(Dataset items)

● ● ● ● ●

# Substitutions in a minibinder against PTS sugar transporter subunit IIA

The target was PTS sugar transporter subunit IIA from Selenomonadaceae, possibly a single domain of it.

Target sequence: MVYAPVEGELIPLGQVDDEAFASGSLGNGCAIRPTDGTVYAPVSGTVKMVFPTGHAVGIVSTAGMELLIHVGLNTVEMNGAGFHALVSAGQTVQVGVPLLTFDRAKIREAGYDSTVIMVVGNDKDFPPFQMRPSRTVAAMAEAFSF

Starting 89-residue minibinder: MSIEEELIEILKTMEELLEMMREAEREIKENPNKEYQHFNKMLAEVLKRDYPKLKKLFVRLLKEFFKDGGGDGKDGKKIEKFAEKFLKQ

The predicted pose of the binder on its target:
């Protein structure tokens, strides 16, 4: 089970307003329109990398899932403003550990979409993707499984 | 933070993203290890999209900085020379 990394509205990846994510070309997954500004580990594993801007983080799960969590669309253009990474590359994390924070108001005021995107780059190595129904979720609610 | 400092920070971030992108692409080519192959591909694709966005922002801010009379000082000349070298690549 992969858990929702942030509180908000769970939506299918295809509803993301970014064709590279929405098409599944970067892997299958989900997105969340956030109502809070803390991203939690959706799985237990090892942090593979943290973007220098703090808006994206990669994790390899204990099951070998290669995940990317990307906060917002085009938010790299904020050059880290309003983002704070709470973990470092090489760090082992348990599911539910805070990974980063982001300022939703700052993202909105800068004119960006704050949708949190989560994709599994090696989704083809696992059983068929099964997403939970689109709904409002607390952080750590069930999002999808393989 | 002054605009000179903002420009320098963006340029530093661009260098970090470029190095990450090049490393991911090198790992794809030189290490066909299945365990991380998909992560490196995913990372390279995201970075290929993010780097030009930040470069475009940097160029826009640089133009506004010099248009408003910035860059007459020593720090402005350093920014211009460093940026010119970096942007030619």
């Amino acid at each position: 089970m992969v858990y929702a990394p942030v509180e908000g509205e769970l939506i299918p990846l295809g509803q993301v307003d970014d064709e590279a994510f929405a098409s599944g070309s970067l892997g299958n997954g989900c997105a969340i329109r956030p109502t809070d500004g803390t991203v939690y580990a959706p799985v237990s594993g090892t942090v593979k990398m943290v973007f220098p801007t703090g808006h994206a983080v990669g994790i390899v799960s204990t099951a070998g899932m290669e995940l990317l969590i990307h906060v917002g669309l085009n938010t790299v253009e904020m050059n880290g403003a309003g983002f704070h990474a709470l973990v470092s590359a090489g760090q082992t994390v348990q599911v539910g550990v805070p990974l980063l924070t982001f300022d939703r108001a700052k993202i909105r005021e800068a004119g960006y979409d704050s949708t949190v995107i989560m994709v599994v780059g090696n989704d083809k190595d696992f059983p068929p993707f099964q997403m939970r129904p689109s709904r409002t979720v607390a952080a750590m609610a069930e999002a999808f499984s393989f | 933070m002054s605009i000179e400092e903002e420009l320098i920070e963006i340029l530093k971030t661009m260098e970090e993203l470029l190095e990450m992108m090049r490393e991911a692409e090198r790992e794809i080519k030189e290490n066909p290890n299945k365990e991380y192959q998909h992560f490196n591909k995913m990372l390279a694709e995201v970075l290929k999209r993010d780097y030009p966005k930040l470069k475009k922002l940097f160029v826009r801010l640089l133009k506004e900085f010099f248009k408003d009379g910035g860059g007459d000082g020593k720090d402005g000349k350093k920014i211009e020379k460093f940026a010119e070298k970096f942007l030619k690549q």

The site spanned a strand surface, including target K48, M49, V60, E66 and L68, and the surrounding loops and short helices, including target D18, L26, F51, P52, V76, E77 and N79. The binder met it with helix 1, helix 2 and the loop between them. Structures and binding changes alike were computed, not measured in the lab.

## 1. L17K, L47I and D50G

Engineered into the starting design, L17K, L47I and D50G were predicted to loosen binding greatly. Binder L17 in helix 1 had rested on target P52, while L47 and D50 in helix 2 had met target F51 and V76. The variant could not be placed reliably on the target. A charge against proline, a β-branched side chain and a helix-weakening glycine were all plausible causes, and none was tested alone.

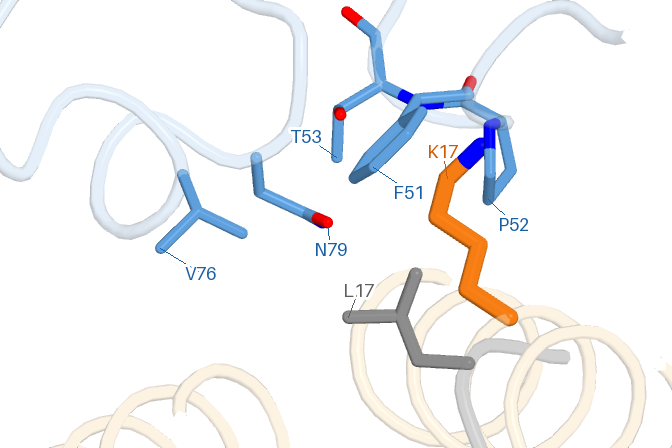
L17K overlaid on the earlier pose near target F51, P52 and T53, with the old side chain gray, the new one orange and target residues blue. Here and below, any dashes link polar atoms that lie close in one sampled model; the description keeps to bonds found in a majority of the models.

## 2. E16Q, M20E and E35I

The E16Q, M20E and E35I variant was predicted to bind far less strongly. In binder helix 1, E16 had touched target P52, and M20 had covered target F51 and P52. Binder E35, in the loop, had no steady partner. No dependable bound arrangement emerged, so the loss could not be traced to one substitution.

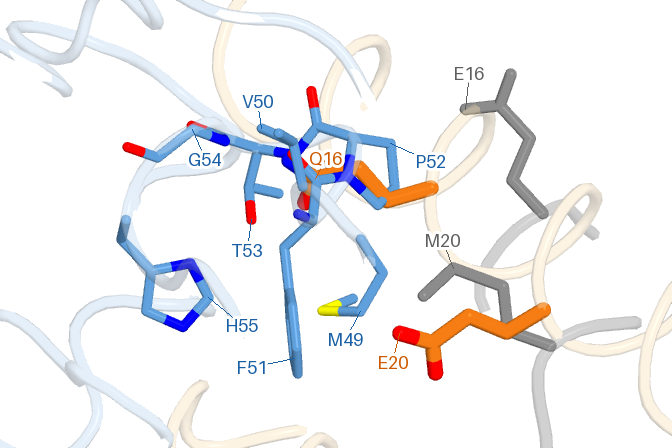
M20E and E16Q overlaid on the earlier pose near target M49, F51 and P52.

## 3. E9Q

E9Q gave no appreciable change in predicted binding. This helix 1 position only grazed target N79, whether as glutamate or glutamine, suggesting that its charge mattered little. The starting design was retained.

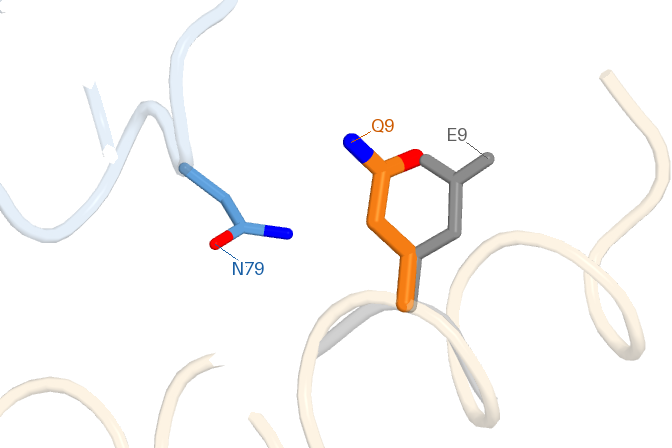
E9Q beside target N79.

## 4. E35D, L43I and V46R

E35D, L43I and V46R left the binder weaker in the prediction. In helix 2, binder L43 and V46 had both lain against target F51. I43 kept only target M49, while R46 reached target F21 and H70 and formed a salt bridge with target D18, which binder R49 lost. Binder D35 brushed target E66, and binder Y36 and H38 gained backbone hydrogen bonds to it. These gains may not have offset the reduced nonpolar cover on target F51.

● ● ● ● ●

The problem -> Gather all lines of the records that include the word "minibinder".

Exercise output ->
# Substitutions in a minibinder against PTS sugar transporter subunit IIA
Starting 89-residue minibinder: MSIEEELIEILKTMEELLEMMREAEREIKENPNKEYQHFNKMLAEVLKRDYPKLKKLFVRLLKEFFKDGGGDGKDGKKIEKFAEKFLKQ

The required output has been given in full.